WHAT THE TASK ASKS -> Lines before the one with "Heavy-chain T32D beside target V45 and Y48." are left out; return that line and all that follow it, exactly, through the end of the data.
'''
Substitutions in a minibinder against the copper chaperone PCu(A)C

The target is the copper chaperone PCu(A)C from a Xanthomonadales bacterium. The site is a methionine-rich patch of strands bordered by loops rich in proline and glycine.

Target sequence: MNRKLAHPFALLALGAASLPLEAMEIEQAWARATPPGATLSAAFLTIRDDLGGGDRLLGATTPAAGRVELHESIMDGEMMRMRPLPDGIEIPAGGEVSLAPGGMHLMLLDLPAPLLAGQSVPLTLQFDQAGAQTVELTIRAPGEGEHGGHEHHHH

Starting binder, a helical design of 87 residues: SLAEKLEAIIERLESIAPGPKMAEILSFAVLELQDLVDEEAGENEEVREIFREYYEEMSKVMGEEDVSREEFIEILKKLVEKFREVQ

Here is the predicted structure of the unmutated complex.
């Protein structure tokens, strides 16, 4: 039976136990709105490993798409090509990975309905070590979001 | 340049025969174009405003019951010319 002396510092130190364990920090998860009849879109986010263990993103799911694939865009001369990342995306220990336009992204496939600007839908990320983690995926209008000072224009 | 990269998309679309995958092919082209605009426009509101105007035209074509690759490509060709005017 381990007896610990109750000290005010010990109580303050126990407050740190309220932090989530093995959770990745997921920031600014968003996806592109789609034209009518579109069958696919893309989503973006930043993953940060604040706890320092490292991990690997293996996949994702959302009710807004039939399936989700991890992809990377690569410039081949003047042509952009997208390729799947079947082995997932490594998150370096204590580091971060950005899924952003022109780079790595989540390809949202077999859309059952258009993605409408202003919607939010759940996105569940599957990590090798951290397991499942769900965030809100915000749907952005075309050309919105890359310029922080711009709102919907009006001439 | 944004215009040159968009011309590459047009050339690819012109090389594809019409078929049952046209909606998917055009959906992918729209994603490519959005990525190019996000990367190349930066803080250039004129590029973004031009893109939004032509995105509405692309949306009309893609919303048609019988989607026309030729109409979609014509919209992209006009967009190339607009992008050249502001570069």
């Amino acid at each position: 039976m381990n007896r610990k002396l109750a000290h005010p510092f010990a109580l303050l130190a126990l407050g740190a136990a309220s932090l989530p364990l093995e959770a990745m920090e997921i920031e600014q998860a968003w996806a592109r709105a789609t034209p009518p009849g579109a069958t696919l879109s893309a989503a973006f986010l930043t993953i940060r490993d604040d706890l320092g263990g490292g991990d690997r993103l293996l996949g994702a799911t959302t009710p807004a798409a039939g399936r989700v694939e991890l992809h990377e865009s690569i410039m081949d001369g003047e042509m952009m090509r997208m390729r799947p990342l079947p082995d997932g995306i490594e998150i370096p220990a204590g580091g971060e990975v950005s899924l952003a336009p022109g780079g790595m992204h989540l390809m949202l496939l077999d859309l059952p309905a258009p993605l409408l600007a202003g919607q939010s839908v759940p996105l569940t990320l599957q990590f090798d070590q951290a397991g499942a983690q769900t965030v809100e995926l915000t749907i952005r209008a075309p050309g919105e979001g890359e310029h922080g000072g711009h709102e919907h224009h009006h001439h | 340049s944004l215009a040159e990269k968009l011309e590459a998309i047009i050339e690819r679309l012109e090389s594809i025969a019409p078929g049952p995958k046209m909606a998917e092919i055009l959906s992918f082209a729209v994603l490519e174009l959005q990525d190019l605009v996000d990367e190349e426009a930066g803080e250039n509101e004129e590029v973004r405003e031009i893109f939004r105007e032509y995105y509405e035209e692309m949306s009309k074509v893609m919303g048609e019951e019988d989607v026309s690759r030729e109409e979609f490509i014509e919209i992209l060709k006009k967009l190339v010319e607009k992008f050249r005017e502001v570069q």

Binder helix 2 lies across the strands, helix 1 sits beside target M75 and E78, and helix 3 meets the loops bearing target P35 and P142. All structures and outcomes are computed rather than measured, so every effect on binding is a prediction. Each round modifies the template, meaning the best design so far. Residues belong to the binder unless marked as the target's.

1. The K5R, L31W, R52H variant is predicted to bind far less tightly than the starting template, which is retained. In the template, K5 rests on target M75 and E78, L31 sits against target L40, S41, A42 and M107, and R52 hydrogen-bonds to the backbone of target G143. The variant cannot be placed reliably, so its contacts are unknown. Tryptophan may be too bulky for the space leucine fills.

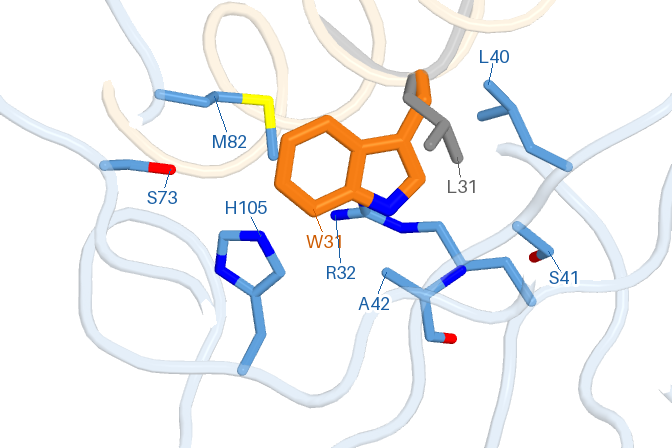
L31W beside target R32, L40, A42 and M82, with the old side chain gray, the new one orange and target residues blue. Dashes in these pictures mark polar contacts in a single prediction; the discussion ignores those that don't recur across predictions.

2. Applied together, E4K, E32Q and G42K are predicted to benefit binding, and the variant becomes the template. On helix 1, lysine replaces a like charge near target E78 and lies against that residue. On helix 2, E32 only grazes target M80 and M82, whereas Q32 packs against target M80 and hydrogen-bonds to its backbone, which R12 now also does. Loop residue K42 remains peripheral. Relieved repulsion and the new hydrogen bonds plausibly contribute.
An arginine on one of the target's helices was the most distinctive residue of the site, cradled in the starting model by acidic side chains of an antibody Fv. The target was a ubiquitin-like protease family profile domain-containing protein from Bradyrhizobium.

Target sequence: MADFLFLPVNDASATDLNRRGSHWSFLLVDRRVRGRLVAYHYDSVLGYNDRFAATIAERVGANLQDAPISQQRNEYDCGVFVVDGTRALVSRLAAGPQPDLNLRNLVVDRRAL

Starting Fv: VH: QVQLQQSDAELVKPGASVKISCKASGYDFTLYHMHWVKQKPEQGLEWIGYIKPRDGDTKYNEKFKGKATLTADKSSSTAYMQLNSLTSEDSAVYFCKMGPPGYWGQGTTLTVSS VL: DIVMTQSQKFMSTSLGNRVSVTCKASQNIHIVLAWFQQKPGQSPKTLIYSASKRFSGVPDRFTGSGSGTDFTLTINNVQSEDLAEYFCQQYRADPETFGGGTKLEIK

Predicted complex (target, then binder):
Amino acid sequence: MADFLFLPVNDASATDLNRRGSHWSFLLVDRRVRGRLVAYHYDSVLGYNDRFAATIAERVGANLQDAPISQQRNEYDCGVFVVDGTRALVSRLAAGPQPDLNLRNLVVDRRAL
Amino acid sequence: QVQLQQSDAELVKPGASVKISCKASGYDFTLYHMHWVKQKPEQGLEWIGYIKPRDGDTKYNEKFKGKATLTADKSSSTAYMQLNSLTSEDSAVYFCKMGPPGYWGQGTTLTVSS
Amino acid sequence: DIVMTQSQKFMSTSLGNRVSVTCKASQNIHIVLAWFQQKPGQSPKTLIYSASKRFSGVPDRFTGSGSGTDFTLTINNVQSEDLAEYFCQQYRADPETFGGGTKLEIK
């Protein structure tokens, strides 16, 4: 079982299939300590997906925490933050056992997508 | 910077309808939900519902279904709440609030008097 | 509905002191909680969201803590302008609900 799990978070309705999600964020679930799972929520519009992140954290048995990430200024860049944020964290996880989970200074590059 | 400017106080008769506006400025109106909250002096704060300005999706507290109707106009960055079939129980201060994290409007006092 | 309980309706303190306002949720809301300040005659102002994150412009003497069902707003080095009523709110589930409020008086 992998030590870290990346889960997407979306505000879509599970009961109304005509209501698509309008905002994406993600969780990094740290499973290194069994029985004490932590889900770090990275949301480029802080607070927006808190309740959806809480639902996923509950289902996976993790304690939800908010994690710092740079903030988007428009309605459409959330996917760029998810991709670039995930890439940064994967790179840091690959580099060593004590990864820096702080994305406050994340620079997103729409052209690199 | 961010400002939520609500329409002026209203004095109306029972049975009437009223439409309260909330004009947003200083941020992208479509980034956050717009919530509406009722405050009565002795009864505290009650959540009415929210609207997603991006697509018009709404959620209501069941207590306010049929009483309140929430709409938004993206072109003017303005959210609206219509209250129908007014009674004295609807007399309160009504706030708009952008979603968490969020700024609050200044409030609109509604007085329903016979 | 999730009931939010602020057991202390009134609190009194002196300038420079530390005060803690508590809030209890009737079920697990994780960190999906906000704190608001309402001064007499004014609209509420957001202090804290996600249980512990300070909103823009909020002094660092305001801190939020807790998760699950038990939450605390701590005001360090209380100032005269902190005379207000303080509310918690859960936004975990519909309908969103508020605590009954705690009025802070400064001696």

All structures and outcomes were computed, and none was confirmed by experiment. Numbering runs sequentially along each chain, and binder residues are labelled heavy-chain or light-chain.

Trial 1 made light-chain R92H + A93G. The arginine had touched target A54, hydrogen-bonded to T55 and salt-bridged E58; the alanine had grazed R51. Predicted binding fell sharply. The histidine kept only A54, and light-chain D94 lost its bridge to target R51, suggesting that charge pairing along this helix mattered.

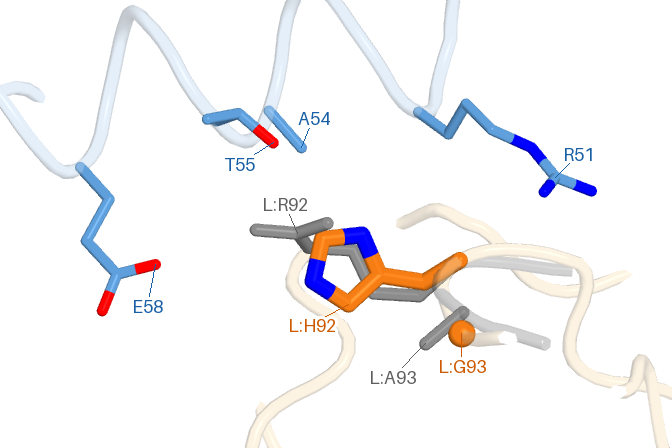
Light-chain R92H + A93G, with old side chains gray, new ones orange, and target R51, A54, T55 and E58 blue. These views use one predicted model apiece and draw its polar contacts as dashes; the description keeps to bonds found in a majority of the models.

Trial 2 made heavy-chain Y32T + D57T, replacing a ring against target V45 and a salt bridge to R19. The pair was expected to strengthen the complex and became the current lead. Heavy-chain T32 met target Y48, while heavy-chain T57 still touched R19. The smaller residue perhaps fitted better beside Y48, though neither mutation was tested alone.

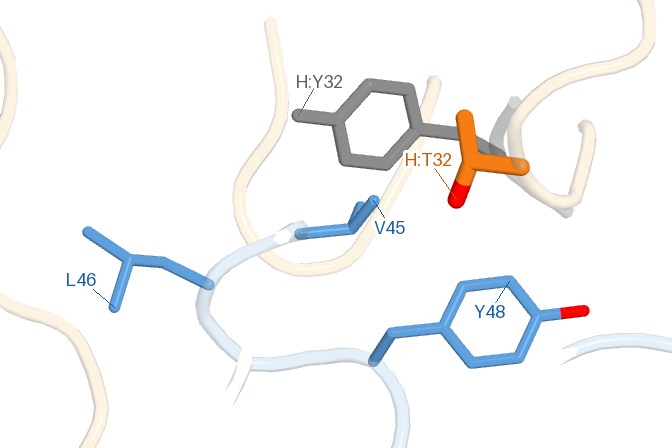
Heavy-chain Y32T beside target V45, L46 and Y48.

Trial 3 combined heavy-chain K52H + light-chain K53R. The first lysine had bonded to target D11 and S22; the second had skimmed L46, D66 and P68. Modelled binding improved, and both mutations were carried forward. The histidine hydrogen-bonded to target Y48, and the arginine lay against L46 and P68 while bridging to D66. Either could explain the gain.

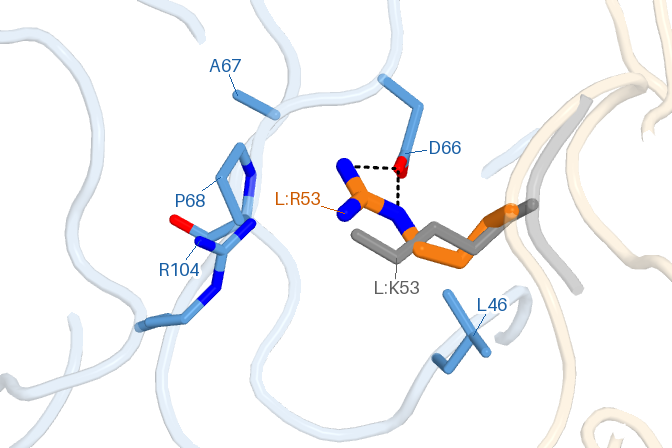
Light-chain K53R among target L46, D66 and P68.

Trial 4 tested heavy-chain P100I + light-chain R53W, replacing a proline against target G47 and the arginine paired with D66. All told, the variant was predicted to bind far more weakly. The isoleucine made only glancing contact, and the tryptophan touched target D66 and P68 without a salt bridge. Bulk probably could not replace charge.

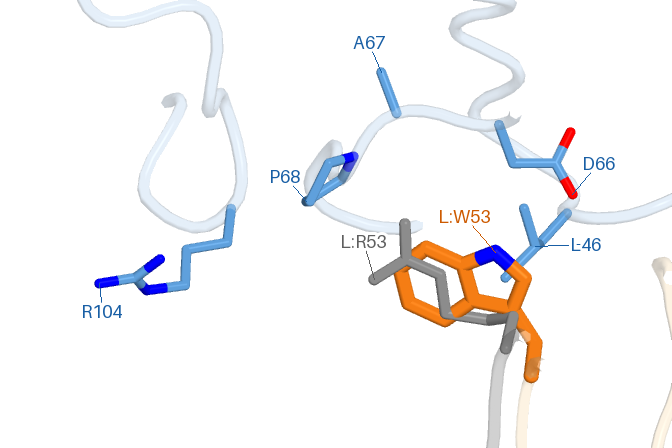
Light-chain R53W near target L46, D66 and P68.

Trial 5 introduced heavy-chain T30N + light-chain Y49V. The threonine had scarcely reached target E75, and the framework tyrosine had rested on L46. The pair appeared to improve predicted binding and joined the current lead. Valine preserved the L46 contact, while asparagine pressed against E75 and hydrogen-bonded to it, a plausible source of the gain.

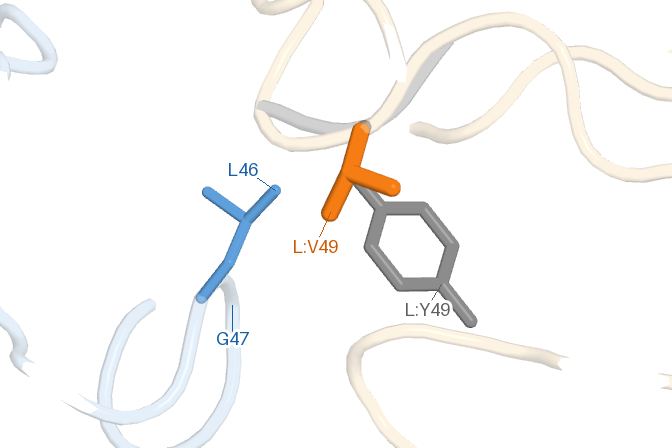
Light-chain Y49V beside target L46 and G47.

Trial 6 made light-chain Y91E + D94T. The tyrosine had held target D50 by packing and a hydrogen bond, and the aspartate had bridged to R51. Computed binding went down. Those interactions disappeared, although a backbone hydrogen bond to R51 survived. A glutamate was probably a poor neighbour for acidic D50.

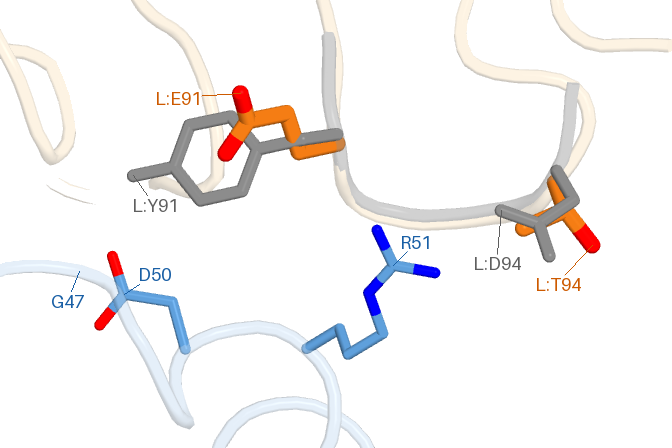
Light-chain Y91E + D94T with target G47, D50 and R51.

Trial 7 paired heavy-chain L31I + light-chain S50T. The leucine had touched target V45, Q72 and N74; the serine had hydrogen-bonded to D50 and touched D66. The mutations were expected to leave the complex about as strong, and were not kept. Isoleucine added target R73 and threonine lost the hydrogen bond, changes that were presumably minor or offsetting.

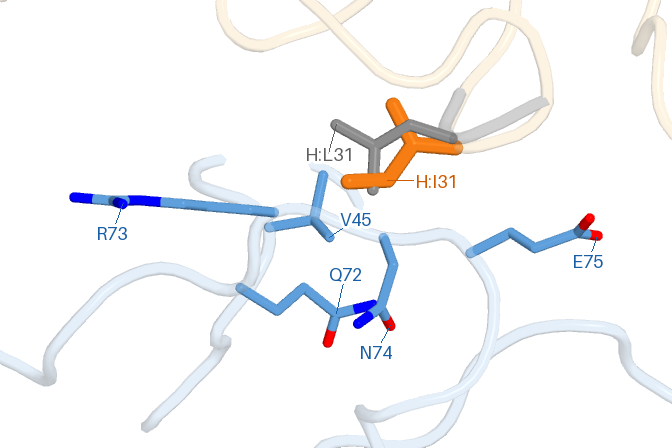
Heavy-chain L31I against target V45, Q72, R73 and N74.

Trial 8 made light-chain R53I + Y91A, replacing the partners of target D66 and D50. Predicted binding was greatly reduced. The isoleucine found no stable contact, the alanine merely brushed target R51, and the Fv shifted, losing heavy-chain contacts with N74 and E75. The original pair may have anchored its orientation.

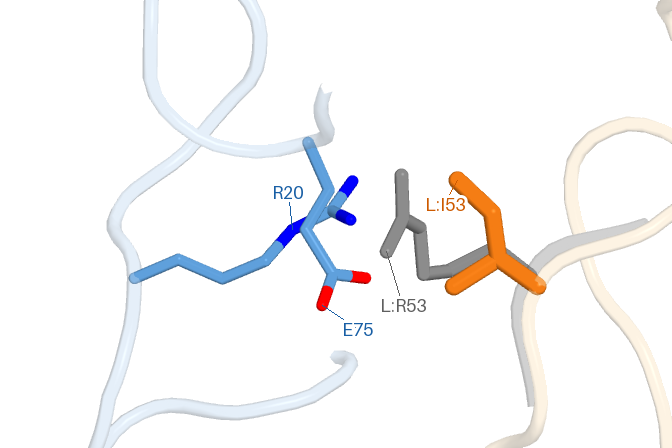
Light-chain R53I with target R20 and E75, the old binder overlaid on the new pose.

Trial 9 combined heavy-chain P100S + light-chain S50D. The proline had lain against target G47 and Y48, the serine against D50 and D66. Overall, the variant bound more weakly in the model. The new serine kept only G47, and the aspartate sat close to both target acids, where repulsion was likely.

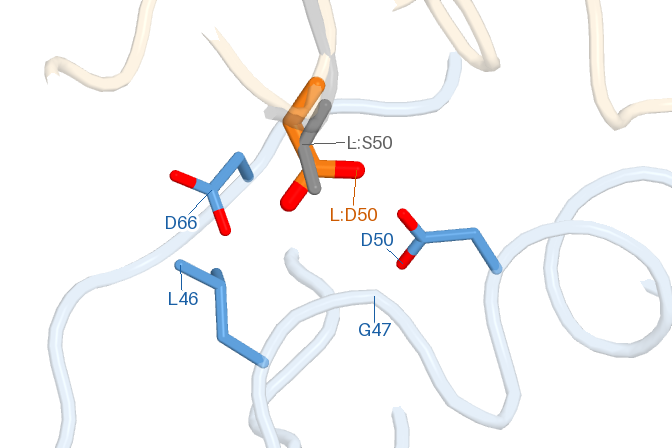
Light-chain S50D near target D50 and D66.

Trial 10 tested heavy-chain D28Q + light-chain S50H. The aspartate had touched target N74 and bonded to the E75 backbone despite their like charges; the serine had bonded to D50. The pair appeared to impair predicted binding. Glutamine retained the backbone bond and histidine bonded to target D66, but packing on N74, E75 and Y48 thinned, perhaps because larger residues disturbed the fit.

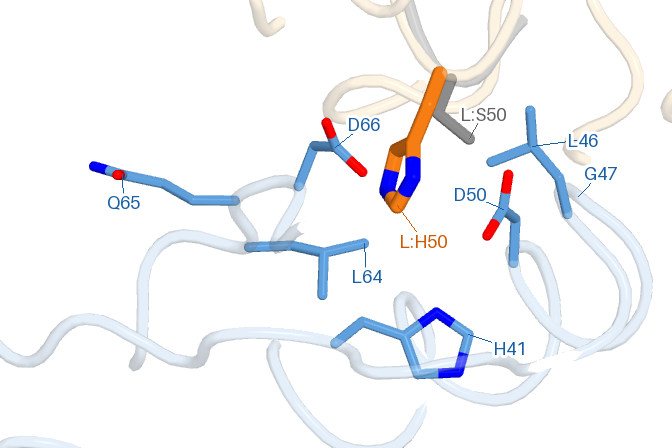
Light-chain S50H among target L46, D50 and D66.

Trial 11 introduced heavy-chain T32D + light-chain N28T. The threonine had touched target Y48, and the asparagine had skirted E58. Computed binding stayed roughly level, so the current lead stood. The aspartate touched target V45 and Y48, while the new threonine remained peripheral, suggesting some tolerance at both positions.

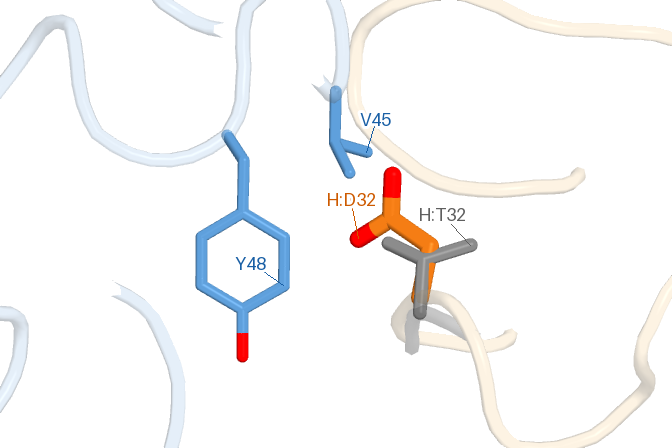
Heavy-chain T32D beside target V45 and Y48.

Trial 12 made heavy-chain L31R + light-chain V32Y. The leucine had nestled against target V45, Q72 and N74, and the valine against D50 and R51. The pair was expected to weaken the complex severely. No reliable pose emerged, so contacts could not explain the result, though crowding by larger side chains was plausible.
'''
SOLUTION TO THE EXERCISE ->
Heavy-chain T32D beside target V45 and Y48.

Trial 12 made heavy-chain L31R + light-chain V32Y. The leucine had nestled against target V45, Q72 and N74, and the valine against D50 and R51. The pair was expected to weaken the complex severely. No reliable pose emerged, so contacts could not explain the result, though crowding by larger side chains was plausible.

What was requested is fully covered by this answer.